Records shown
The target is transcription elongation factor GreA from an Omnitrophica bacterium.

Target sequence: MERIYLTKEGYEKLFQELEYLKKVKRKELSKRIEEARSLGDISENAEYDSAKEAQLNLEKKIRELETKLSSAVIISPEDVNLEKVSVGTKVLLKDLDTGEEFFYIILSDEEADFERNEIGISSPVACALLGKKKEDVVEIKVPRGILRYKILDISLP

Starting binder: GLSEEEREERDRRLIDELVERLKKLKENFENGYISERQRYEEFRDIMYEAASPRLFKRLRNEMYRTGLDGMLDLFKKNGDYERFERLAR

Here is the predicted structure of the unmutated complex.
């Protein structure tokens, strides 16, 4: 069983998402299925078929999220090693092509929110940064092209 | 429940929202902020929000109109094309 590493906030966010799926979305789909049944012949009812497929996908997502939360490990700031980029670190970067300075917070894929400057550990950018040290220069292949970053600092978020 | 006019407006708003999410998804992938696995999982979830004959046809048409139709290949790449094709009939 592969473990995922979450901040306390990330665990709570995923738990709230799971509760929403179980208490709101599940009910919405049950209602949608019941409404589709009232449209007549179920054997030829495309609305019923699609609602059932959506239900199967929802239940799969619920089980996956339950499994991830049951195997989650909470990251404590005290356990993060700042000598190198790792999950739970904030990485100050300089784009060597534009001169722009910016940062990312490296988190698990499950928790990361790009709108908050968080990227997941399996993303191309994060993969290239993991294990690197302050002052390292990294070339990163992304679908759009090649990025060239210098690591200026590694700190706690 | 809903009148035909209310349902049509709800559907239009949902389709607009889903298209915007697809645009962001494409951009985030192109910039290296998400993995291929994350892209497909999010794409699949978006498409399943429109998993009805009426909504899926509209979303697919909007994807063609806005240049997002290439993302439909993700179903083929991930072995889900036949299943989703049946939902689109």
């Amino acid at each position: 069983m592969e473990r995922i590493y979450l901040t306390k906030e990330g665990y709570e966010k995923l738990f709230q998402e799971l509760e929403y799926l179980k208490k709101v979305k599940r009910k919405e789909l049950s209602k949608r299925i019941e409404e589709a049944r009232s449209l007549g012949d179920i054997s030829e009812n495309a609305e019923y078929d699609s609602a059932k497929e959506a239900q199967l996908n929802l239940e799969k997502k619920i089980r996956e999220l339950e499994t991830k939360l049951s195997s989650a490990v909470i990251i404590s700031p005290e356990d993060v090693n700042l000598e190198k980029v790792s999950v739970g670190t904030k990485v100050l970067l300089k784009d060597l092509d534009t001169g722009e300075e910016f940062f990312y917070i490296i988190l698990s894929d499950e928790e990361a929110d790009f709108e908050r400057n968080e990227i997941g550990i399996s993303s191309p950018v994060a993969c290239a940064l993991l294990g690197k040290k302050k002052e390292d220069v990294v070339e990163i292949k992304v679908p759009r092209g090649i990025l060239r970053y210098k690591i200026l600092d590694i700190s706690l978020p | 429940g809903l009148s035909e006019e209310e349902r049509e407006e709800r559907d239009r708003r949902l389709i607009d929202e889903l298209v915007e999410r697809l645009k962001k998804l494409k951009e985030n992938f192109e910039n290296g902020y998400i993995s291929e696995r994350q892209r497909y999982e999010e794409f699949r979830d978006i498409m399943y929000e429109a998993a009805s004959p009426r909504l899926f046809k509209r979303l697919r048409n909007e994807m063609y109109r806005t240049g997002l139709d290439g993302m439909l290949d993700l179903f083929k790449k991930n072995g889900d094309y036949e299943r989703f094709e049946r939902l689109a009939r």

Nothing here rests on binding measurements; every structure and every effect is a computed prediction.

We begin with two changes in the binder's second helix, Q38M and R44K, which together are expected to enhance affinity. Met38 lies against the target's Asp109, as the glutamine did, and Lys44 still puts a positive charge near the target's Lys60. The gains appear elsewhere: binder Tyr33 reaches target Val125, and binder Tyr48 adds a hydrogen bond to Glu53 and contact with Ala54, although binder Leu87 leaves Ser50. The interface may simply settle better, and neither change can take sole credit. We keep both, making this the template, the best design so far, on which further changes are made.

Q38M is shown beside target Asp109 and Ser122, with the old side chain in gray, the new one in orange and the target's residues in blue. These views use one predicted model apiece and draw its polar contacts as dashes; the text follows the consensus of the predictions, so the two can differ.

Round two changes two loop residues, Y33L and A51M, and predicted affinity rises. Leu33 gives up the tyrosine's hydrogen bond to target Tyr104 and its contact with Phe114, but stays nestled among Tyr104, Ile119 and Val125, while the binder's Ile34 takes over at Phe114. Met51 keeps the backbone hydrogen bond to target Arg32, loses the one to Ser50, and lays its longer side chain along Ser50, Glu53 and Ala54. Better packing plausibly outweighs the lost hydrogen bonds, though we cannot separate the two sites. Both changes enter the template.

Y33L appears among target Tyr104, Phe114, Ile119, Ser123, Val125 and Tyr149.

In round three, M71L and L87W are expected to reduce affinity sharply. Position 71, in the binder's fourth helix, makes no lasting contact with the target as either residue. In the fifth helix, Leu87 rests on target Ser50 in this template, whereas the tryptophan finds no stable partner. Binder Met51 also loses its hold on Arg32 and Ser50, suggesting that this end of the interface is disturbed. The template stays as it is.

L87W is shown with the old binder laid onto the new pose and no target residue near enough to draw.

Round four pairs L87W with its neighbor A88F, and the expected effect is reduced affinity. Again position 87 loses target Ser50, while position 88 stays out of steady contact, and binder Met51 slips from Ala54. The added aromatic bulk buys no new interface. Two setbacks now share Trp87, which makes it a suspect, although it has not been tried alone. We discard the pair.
...
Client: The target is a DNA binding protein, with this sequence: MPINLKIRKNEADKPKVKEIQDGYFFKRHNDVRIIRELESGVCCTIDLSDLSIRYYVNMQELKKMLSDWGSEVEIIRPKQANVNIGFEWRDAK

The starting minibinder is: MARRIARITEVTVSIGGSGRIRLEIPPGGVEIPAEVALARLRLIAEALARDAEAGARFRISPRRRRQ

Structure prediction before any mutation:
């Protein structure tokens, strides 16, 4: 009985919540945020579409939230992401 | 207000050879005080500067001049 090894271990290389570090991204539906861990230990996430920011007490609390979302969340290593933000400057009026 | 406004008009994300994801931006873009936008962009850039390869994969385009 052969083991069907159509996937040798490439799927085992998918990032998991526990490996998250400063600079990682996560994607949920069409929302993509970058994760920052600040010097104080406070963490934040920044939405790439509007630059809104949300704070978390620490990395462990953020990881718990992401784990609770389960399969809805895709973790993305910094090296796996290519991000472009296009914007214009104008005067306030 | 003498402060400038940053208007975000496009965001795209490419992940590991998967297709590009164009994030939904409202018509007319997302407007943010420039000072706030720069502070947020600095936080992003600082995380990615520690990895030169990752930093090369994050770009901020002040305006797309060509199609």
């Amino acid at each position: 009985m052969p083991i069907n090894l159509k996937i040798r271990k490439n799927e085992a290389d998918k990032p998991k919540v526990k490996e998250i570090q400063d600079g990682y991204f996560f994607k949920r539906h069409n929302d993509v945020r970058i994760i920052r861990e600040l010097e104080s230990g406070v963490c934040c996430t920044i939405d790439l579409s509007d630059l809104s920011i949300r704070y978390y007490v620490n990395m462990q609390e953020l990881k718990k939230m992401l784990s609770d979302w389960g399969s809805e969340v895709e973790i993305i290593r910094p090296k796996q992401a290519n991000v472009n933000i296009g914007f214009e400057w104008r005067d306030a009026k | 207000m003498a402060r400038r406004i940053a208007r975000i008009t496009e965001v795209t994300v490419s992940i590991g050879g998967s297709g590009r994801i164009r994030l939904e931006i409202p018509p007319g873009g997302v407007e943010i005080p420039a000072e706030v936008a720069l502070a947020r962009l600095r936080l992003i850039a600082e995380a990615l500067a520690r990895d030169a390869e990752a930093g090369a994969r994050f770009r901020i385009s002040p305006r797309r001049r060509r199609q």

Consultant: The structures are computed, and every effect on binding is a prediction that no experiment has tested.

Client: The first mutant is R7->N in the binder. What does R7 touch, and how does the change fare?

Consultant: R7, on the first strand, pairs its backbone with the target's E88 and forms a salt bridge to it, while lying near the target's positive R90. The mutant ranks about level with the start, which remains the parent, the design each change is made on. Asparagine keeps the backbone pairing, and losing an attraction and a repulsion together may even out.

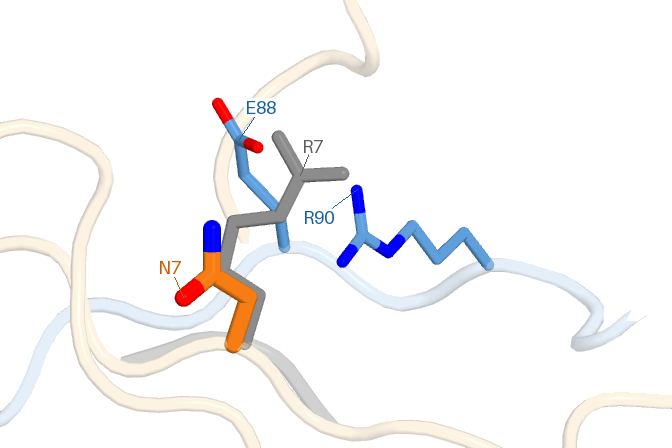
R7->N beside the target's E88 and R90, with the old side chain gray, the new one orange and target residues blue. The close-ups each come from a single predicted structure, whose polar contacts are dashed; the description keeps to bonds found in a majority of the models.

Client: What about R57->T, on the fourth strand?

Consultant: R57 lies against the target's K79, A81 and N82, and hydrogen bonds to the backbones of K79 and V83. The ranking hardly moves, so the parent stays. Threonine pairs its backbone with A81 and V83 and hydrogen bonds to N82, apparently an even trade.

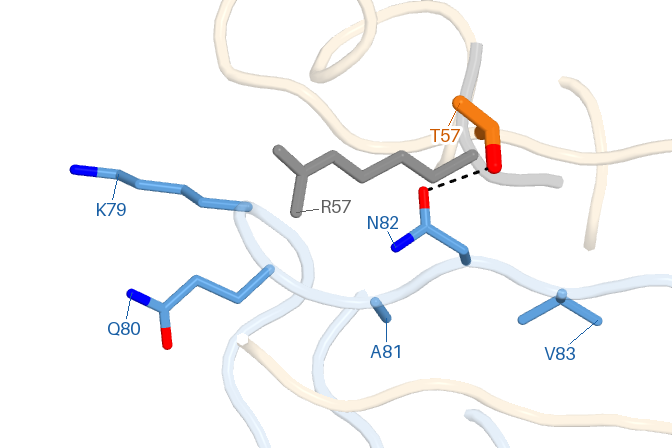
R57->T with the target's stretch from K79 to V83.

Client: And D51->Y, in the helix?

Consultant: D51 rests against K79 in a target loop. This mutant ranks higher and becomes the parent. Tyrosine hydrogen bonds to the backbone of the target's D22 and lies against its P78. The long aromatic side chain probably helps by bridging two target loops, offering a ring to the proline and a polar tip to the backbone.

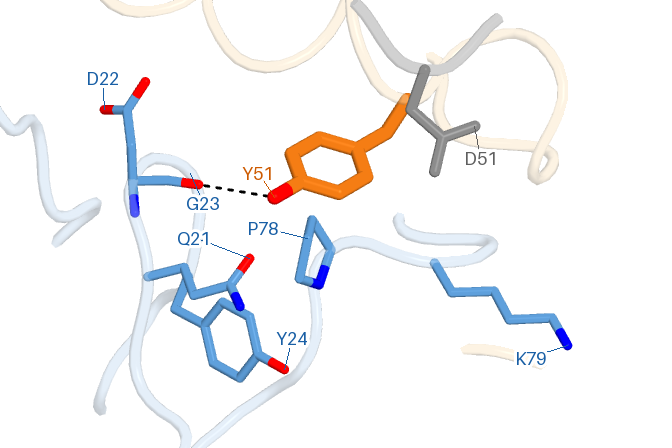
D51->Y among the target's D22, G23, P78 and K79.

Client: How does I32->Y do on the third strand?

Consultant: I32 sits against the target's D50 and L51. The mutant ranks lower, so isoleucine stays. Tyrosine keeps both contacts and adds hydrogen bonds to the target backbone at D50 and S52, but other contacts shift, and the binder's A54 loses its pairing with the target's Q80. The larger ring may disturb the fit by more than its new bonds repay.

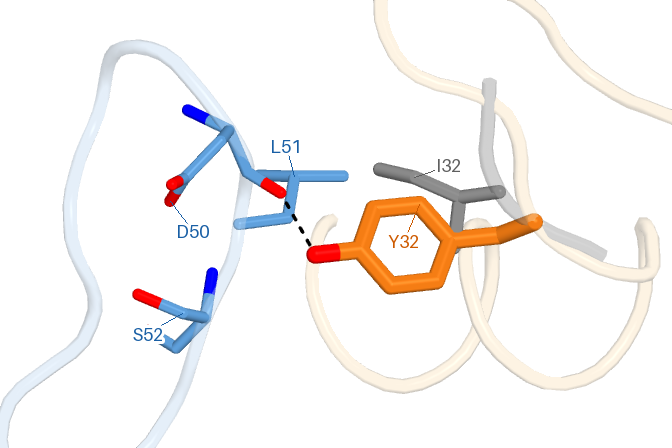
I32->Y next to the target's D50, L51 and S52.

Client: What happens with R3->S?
...
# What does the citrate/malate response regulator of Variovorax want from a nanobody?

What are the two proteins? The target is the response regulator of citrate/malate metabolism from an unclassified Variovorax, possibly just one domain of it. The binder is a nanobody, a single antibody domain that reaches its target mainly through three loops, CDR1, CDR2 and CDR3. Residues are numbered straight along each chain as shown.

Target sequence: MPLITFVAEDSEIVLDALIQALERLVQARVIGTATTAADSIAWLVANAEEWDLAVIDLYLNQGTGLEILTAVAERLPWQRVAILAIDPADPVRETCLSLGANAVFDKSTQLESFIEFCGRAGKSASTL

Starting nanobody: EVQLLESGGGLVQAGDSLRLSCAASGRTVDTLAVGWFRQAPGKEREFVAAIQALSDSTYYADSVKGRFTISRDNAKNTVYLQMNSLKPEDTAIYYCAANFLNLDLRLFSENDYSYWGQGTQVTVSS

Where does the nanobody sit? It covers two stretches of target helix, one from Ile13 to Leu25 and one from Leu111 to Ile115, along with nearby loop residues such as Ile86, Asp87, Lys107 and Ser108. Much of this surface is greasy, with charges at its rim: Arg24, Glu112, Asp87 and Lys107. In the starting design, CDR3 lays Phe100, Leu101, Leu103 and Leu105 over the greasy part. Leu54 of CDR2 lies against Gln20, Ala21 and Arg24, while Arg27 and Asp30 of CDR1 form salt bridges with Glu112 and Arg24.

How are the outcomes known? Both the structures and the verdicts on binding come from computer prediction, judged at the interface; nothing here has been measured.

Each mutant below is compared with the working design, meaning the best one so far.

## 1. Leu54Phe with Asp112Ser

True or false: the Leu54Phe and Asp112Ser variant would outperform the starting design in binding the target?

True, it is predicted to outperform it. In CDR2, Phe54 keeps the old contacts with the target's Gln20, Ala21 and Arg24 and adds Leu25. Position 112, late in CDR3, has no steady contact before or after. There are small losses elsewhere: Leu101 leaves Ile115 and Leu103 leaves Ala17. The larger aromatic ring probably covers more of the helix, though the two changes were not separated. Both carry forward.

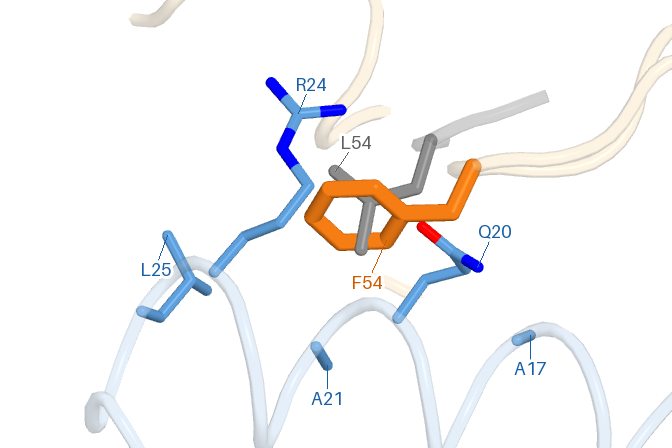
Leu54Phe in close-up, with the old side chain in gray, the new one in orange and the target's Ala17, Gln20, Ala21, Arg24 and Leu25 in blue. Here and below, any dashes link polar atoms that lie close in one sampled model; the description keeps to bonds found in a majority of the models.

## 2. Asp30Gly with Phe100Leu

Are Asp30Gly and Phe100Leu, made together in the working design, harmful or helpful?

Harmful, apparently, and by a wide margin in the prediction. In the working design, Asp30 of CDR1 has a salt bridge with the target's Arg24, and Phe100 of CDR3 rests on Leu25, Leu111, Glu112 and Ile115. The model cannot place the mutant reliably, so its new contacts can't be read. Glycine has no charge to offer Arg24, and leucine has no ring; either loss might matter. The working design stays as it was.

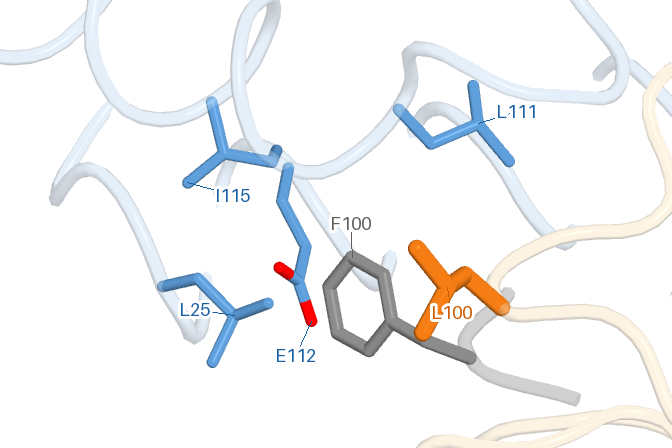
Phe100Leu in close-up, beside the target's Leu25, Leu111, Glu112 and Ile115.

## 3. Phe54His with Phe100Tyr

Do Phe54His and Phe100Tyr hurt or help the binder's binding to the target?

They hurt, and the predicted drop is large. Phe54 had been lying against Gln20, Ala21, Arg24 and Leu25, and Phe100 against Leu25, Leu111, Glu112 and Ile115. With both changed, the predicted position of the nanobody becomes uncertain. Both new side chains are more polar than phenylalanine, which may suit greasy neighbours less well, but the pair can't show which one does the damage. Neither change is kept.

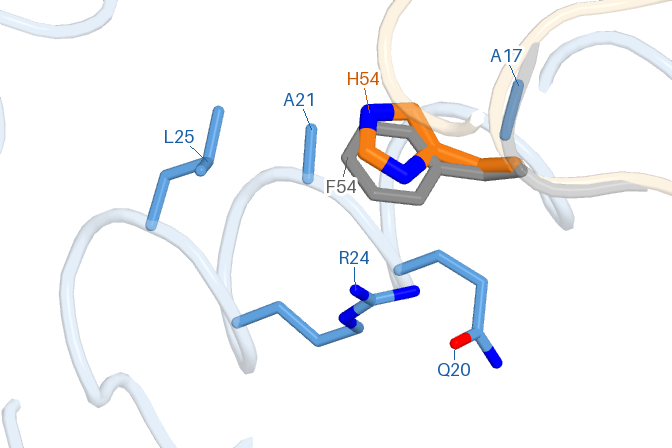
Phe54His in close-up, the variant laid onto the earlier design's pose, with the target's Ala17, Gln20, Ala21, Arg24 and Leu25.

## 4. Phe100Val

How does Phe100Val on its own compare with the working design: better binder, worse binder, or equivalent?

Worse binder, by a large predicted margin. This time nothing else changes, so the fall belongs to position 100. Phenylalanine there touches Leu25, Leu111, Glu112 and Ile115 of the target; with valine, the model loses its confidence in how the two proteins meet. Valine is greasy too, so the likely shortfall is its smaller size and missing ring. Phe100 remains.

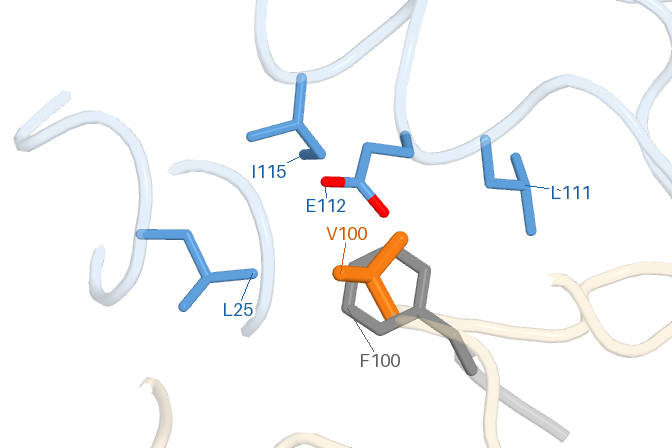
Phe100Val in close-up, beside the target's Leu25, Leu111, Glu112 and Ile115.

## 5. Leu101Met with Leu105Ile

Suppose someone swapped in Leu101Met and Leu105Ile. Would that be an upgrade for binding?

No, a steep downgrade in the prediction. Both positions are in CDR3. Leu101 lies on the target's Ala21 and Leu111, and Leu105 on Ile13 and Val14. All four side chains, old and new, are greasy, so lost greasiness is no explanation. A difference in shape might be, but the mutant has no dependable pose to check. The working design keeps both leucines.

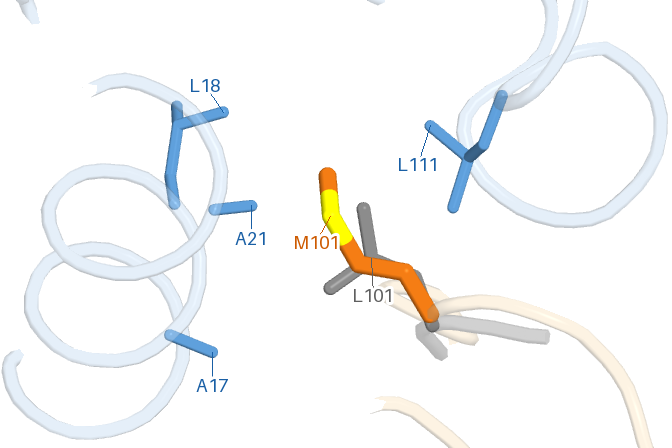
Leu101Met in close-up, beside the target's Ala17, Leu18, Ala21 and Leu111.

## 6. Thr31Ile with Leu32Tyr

Description of the task
Please write out, exactly as they appear above, only the lines in the stretch from the line with "Phe54His in close-up, the" through the line with "Worse binder, by".

Response for this exercise
Phe54His in close-up, the variant laid onto the earlier design's pose, with the target's Ala17, Gln20, Ala21, Arg24 and Leu25.

## 4. Phe100Val

How does Phe100Val on its own compare with the working design: better binder, worse binder, or equivalent?

Worse binder, by a large predicted margin. This time nothing else changes, so the fall belongs to position 100. Phenylalanine there touches Leu25, Leu111, Glu112 and Ile115 of the target; with valine, the model loses its confidence in how the two proteins meet. Valine is greasy too, so the likely shortfall is its smaller size and missing ring. Phe100 remains.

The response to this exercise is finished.